[[ The data open ]]
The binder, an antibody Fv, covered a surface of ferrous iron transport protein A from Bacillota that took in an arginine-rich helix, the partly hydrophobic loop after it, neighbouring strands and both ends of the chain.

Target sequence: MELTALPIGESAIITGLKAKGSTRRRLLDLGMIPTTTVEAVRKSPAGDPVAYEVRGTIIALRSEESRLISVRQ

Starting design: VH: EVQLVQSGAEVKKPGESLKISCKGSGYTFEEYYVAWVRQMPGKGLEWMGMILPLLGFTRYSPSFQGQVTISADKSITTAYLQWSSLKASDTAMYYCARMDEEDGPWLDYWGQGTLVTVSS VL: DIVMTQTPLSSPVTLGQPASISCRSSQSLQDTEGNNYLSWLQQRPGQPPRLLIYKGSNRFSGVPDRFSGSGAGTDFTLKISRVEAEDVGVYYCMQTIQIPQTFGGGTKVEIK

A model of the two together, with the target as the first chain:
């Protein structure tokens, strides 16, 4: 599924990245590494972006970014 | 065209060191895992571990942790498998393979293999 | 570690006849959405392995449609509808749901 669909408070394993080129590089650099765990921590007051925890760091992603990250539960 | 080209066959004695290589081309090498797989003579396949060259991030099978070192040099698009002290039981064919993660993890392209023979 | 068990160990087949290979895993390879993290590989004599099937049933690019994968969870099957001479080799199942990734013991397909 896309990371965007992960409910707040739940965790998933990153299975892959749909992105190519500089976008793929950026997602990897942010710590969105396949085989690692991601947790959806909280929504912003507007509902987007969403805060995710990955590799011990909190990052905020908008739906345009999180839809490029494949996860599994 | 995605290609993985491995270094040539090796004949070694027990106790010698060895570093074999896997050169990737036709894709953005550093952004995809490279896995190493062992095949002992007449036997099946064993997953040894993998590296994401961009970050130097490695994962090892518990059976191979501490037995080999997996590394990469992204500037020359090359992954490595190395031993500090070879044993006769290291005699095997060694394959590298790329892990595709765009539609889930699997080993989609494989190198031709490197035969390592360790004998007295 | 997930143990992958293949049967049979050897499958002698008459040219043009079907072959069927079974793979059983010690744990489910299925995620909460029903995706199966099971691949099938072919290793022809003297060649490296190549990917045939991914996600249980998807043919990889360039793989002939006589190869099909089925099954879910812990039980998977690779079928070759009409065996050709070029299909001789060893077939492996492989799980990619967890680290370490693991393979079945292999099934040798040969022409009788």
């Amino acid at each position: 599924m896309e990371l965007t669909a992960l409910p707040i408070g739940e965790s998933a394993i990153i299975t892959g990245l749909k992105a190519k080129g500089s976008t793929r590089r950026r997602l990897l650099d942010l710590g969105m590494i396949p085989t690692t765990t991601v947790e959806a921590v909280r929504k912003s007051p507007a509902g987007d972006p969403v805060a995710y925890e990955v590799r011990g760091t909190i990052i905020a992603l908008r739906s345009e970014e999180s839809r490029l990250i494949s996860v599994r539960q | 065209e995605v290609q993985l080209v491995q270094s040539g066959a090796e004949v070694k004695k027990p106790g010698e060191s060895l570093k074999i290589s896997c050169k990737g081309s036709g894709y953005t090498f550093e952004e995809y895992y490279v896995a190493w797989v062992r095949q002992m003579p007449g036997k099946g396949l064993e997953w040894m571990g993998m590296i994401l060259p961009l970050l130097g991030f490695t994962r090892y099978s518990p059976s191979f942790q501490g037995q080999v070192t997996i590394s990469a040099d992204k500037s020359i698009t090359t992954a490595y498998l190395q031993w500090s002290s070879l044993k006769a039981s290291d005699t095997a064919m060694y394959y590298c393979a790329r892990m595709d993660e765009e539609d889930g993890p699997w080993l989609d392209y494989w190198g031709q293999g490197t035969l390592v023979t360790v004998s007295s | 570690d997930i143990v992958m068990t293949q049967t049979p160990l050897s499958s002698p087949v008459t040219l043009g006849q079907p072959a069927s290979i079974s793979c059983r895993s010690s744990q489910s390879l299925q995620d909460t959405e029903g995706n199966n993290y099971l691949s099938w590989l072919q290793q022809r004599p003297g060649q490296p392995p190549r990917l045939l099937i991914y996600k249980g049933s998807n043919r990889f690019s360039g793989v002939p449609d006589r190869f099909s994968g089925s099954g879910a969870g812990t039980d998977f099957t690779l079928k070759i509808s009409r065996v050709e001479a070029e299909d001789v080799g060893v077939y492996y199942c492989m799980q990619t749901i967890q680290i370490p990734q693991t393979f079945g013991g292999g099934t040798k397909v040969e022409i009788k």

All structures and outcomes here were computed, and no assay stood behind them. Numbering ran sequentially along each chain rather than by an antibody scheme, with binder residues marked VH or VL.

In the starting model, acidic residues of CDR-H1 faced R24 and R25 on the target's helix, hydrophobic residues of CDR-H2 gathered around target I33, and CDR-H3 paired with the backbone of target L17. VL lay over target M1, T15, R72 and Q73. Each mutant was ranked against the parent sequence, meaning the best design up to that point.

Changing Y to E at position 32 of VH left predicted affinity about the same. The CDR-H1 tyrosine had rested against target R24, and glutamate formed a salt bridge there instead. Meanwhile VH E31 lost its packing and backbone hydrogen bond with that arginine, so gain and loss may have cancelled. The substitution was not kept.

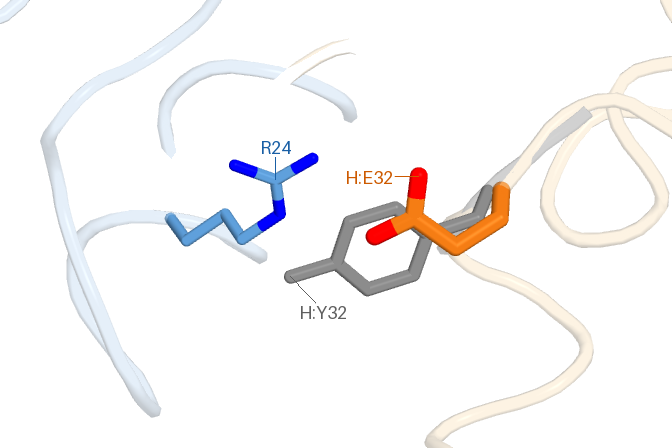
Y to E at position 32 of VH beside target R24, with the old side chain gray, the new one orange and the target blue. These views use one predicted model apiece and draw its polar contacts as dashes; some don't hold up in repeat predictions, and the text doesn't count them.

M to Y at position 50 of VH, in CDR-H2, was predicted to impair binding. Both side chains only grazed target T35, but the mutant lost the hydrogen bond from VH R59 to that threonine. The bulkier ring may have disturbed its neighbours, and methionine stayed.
[[ The data closed ]]
--- What this task involves ---
The response must consist solely of the lines from the top of the records through the line holding "A model of the", copied word for word.

--- Exercise result ---
The binder, an antibody Fv, covered a surface of ferrous iron transport protein A from Bacillota that took in an arginine-rich helix, the partly hydrophobic loop after it, neighbouring strands and both ends of the chain.

Target sequence: MELTALPIGESAIITGLKAKGSTRRRLLDLGMIPTTTVEAVRKSPAGDPVAYEVRGTIIALRSEESRLISVRQ

Starting design: VH: EVQLVQSGAEVKKPGESLKISCKGSGYTFEEYYVAWVRQMPGKGLEWMGMILPLLGFTRYSPSFQGQVTISADKSITTAYLQWSSLKASDTAMYYCARMDEEDGPWLDYWGQGTLVTVSS VL: DIVMTQTPLSSPVTLGQPASISCRSSQSLQDTEGNNYLSWLQQRPGQPPRLLIYKGSNRFSGVPDRFSGSGAGTDFTLKISRVEAEDVGVYYCMQTIQIPQTFGGGTKVEIK

A model of the two together, with the target as the first chain:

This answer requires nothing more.